第40章 迷醉

    他们此行的目的是去沧澜山, 找有仙道百晓生之称的沧澜生打听消息。

    此地距沧澜山有三天路程,赶了两天的路,天黑之前二人在一间客栈安顿下来。

    方圆百里只有这么一间客栈,而今日住店的人奇多, 看那些人的打扮还都是道上的。趁傅云遥去柜台开房的功夫, 宁长渊找了个看上去青青涩涩极好哄骗的搭了个讪。那弟子看上去不过十五六岁, 与宁长渊说话时眼睛都不敢直视, 两颊还带着淡淡红晕。
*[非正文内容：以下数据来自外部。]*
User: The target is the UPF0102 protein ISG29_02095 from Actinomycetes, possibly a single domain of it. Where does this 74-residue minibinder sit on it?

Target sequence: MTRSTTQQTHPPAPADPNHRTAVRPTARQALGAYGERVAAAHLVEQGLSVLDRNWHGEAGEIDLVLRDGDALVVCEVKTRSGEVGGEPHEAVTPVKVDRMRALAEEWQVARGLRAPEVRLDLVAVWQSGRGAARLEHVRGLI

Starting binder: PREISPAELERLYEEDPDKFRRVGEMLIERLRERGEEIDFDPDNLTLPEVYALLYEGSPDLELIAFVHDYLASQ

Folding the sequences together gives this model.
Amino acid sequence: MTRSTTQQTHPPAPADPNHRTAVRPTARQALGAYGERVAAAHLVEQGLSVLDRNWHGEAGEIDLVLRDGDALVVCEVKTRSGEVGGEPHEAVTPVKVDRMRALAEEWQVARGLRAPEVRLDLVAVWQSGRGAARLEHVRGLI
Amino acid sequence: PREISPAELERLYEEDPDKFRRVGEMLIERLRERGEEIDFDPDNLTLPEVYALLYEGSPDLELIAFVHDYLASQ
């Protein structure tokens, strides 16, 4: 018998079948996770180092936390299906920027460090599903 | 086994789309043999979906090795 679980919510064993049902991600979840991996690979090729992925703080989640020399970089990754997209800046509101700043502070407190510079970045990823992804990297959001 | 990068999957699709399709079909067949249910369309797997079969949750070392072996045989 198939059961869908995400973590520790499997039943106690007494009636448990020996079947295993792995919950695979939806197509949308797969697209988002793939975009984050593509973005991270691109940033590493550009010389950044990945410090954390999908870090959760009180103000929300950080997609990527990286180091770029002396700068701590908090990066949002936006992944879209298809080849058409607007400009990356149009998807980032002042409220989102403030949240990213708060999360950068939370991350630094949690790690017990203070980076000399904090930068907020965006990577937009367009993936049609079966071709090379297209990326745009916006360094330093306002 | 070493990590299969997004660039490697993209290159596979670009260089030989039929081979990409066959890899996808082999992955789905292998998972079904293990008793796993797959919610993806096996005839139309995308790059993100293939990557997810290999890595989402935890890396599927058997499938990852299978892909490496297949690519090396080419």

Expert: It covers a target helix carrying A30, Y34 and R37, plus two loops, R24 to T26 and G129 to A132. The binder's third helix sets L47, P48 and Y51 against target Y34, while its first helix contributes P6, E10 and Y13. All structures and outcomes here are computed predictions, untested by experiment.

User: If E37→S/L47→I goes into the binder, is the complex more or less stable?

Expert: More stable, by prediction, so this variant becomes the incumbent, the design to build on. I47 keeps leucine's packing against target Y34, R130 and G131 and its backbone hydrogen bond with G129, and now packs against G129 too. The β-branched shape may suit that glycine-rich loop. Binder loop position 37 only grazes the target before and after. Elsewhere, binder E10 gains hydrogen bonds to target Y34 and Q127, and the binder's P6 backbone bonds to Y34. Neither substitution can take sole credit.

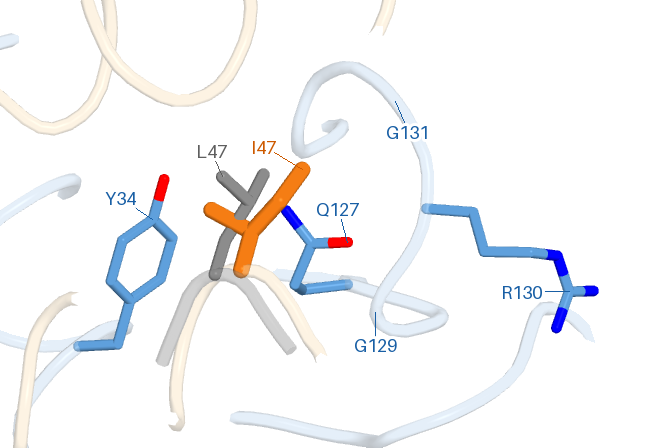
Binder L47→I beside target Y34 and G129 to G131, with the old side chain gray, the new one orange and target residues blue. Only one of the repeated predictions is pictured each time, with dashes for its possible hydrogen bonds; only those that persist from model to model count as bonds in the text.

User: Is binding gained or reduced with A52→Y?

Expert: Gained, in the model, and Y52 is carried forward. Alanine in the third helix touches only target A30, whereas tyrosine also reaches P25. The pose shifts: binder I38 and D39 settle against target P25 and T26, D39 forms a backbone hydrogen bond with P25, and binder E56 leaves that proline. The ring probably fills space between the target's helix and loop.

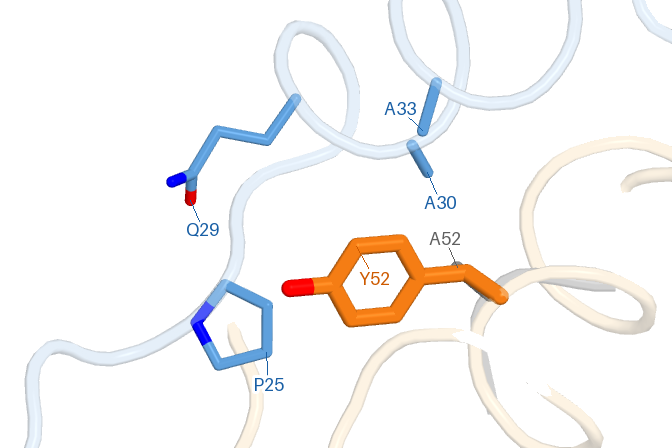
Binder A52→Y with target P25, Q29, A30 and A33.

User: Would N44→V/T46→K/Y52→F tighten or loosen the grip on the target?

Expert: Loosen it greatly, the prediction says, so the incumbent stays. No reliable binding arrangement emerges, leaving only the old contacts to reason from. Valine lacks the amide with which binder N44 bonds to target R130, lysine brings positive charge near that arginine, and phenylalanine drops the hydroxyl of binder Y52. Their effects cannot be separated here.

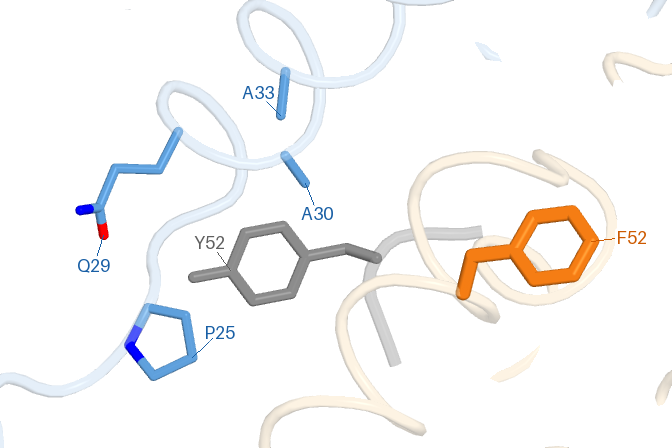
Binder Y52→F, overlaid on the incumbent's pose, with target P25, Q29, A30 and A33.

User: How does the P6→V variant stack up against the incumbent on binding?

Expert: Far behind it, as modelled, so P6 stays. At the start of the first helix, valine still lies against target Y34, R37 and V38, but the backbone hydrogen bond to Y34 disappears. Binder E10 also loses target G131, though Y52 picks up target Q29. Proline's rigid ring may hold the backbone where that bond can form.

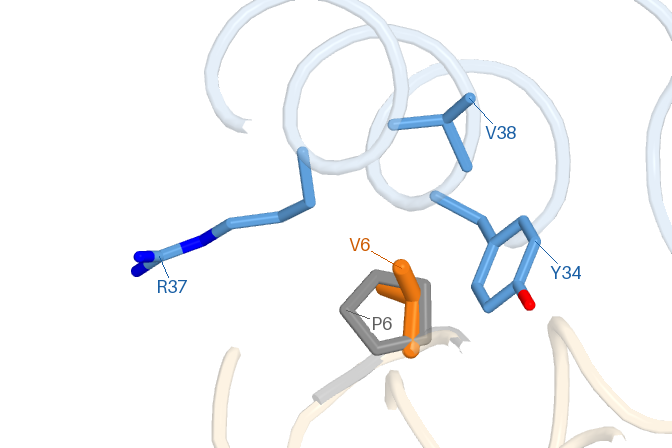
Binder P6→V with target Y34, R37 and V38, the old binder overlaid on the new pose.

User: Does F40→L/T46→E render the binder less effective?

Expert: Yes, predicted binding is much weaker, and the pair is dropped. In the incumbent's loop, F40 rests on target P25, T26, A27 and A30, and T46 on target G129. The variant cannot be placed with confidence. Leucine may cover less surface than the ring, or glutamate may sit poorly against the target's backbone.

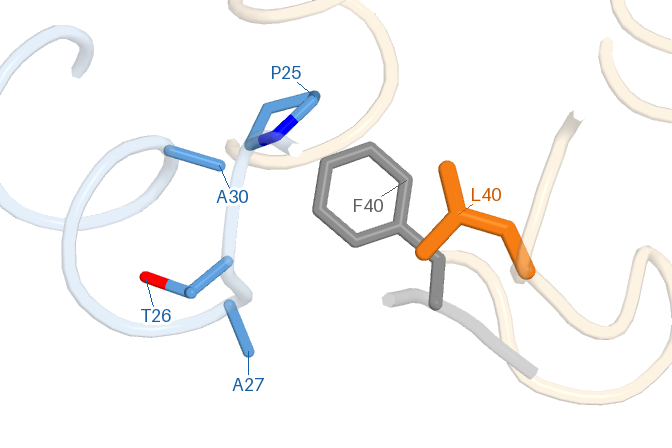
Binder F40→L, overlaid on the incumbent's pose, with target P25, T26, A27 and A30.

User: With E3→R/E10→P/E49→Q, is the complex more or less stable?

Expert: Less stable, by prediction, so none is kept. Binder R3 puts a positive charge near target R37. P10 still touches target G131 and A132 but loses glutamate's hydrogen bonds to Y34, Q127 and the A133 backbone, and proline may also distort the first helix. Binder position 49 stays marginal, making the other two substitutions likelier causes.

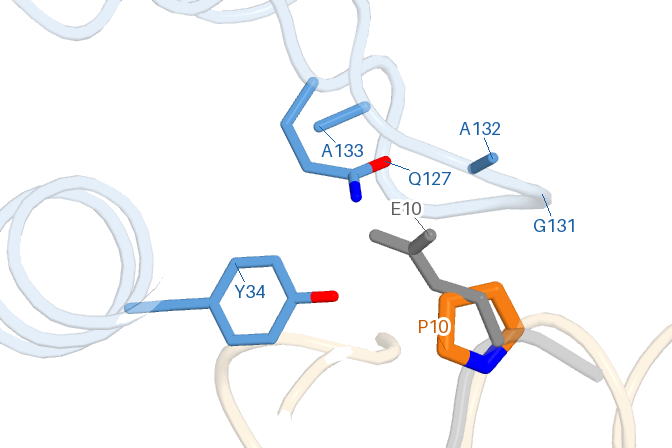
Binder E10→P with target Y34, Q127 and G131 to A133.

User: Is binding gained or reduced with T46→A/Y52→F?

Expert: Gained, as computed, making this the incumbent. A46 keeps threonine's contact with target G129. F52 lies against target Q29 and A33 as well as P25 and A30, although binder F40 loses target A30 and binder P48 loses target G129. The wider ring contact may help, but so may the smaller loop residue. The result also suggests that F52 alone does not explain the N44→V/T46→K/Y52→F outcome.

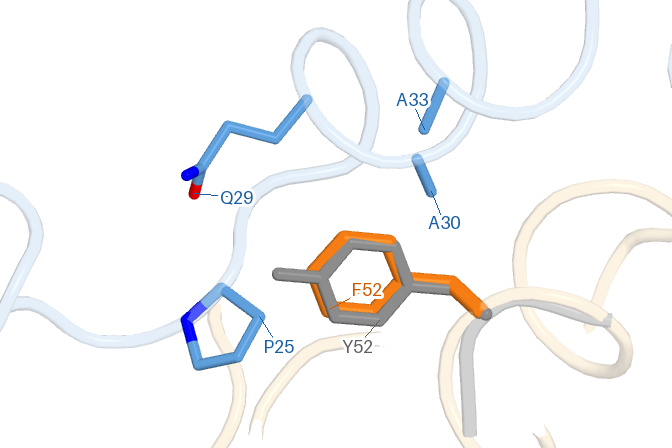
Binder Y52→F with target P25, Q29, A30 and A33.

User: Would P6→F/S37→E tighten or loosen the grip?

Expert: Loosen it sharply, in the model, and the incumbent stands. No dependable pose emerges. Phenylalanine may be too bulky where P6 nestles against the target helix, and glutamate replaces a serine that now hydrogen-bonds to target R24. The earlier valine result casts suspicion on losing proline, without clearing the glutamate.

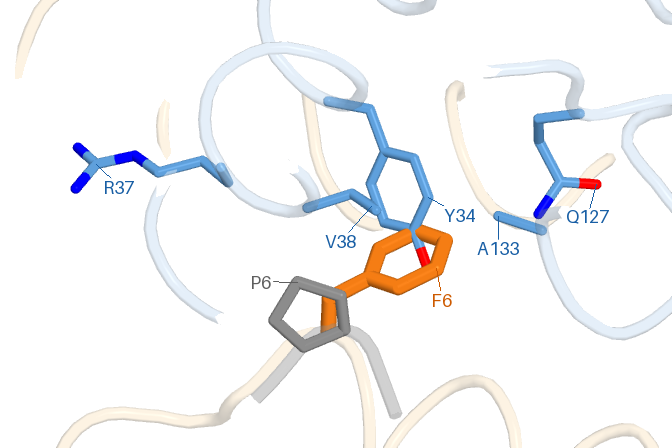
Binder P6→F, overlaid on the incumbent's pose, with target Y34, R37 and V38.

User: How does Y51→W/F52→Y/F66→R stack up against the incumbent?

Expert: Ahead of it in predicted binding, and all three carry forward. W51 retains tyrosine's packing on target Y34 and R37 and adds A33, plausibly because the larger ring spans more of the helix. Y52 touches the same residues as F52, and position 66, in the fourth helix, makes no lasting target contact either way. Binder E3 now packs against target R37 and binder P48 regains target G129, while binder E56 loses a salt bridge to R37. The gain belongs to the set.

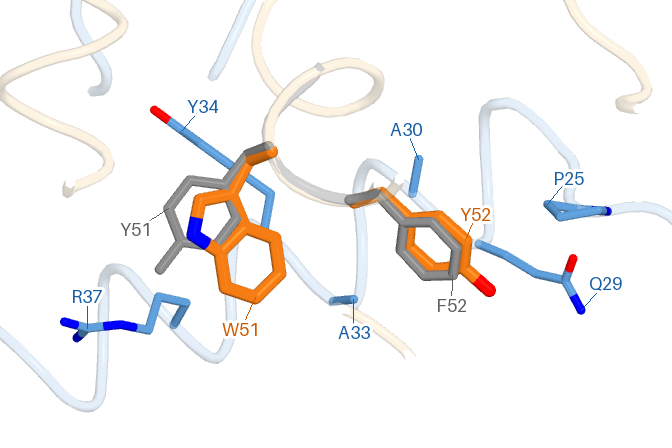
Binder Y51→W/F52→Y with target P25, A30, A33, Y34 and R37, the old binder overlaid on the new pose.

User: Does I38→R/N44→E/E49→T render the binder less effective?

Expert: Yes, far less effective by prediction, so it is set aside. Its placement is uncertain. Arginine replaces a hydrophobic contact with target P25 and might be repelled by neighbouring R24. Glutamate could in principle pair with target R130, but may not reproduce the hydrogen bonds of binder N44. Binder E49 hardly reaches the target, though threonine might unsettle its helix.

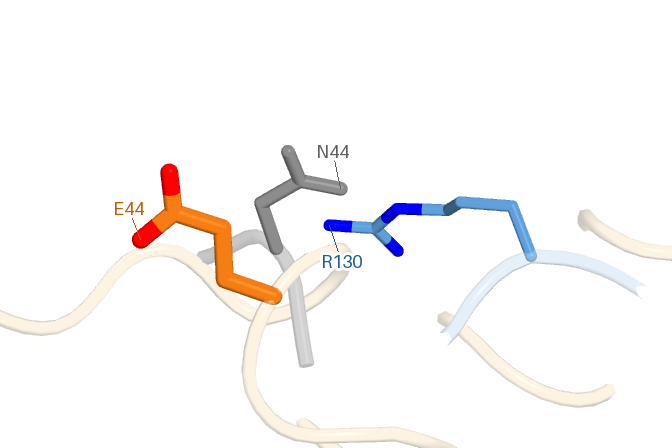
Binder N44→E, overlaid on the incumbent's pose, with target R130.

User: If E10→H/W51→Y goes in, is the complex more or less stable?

    待宁长渊套完话抬起头来时,正见傅云遥立在柜台前一瞬不瞬地看着他。

    他小跑到他跟前:“好了?”

    傅云遥点点头, 眼睛却不看他, 唇角抿成了一条直线。

    这么会儿功夫他又在不高兴个什么劲, 难不成是和掌柜的闹不愉快了?

    走上楼的功夫,宁长渊凑近在傅云遥耳畔絮絮叨叨道:“苦海无涯那老道士下落无踪,现在满仙道都在找他,今个儿这些其实都是要上沧澜山的。”

    傅云遥瞥过眼来:“你方才是向他打听消息?”

    “否则呢。”宁长渊后知后觉敢情傅云遥这是在吃清离的醋, 他见傅云遥嘴角似乎松动一些, 那股莫名的憋气又上来了。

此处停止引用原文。